С минуту они сидели в дружелюбном молчании. Солнце клонилось к западу, и тени на улицах города постепенно удлинялись.
– Ладно, черт с ним. – Цеппи потряс оковами, разгоняя кровь в затекших руках. – Я заберу ровно столько, сколько выдал вам на расходы. Вам, Кало и Галдо, разрешаю взять по серебряной монете и распорядиться ими по своему усмотрению. А ты, Локк, можешь забрать все остальное и отложить на… гм… погашение известного долга. Деньги украдены по всем правилам.
В следующий миг к ступеням храма подошел солидного вида мужчина в травяно-зеленом камзоле и четырехугольной шляпе. Он бросил в чашу горсть монет – судя по звону, серебряных и медных вперемешку, – затем почтительно прикоснулся к шляпе, приветствуя троих мальчиков, и сказал:
– Я из Виденцы. И хочу, чтоб вы знали: я до глубины души возмущен сегодняшним происшествием.
– Сто лет доброго здравия вам и вашим детям, – отозвался Локк. – Да благословит вас всех Покровитель сирых и обездоленных!
– Я вижу, Лукас, деньги расходятся очень быстро, – заметила донья София Сальвара.
– Обстоятельства нам благоприятствуют, донья София. – Локк улыбнулся самой что ни на есть радостной по меркам Фервайта улыбкой: чуть скривил сомкнутые губы, каковое мимическое движение на любом другом лице читалось бы как гримаса боли. – Приготовления идут полным ходом.

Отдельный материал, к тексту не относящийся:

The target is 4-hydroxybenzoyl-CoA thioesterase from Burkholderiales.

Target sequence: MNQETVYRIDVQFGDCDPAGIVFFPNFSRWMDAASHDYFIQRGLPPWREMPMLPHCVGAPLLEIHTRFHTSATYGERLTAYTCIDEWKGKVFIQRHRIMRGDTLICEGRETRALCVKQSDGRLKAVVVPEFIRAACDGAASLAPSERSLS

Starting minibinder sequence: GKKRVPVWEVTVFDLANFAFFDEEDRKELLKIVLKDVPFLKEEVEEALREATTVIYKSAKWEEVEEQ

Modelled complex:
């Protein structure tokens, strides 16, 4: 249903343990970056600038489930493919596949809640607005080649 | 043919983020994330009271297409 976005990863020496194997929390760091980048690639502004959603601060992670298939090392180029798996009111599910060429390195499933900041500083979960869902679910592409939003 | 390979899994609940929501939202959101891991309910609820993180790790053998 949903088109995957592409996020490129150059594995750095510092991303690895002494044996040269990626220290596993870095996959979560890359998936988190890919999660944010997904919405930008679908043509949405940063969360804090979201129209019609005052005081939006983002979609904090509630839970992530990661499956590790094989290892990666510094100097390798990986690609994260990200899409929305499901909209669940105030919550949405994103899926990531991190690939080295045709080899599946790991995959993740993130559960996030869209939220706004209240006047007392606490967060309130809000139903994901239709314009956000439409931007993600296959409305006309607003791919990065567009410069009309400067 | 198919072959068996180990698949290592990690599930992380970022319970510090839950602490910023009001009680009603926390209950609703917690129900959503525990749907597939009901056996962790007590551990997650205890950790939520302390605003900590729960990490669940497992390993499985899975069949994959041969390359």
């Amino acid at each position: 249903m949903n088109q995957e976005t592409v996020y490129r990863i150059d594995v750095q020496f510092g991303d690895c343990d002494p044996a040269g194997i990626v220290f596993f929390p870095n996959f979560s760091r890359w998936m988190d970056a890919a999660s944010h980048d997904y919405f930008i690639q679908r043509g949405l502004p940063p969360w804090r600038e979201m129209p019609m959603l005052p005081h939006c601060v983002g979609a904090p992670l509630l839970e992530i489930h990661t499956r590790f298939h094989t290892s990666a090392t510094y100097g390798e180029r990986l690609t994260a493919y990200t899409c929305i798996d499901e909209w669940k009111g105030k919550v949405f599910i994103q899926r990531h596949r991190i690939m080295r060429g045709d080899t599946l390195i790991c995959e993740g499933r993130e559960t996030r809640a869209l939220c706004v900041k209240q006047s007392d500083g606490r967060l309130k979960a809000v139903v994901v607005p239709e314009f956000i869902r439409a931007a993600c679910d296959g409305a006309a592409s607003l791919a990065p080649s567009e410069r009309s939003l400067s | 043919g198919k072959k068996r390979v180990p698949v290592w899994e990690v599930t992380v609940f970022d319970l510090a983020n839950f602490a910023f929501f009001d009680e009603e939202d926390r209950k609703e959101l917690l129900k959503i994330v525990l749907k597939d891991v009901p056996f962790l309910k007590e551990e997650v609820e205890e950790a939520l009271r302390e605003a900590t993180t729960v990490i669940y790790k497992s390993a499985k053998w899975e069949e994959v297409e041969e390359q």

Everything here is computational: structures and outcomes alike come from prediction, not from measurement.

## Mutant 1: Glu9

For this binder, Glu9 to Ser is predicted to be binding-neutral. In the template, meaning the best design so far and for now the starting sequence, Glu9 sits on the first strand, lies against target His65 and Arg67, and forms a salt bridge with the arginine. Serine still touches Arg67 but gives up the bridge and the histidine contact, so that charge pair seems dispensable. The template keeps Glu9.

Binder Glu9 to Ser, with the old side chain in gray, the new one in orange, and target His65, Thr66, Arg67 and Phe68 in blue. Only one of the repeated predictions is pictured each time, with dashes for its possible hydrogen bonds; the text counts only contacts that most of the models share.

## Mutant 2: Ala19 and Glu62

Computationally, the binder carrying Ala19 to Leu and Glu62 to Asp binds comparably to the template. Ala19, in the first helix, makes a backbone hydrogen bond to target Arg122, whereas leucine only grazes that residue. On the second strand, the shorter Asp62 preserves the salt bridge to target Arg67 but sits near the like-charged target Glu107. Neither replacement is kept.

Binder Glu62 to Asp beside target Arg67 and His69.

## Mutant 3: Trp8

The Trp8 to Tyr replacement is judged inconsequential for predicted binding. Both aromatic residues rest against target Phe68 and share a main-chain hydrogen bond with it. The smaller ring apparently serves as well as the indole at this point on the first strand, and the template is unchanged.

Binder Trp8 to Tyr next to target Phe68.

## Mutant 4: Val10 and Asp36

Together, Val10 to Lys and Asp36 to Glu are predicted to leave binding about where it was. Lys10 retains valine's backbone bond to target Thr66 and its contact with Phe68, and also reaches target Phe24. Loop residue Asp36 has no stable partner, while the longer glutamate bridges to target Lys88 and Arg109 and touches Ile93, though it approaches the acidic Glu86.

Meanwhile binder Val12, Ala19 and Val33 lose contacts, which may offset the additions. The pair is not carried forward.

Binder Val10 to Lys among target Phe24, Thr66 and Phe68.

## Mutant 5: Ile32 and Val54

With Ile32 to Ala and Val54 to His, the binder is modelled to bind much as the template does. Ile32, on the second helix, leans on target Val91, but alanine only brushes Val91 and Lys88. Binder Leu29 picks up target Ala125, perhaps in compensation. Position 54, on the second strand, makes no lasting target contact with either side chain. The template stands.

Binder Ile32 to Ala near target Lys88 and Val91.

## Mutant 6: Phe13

Корабли снаряжаются, команды набираются, товар закупается – скоро нам останется лишь упаковать ваш гардероб для короткого путешествия.
– Ну да, ну да…
Не обозначились ли темные круги у нее под глазами? Не появился ли во взгляде холодок настороженности? Да, у нее явно неспокойно на душе. «Сейчас главное – не перегнуть палку, – подумал Локк. – А то, не ровен час, у доньи нервы сдадут раньше времени». Самое трудное и тонкое дело – честно смотреть в глаза и улыбаться человеку, который точно знает, что имеет дело с мошенником, но не знает, что мошенник знает, что он знает.
С легчайшим вздохом донья София прижала личную печать к кляксе горячего голубого воска внизу пергаментного листа, а чуть выше начертала свое имя округлым теринским письмом, несколько лет назад вошедшим в моду у знати.
– Ну, раз вы говорите, что требуется еще четыре тысячи, значит, будет вам еще четыре тысячи.
– Я вам глубоко признателен, сударыня.
– Несомненно, скоро вы за все расплатитесь. И расплатитесь с лихвой, если наши надежды оправдаются. – Она впервые за время разговора довольно улыбнулась, отчего в уголках ее глаз собрались тонкие морщинки, и протянула Локку очередной вексель.
«Ну вот, так-то лучше, – подумал Локк. – Чем больше жертва уверена, что владеет обстоятельствами, тем больше власти имеет над ней мошенник». Еще одно правило отца Цеппи, многократно подтверждавшееся на практике.
– Пожалуйста, передайте вашему мужу сердечнейший привет от меня, когда он вернется с деловой встречи, – сказал Локк, принимая заверенную печатью бумагу. – А теперь, боюсь, я должен вас покинуть: мне нужно кое с кем повидаться по поводу… гм… платежей, которые не будут отражены ни в одной официальной счетной книге.
– Конечно-конечно, понимаю. Конте вас проводит.
Сегодня угрюмый старый вояка выглядел бледнее обычного, и Локку показалось, что он шагает слегка враскорячку и чуть прихрамывает на обе ноги. Да, бедняга явно старался поберечь известный орган, поврежденный накануне. При воспоминании о собственных своих вчерашних телесных муках Локк невольно исполнился сострадания к слуге Сальвары.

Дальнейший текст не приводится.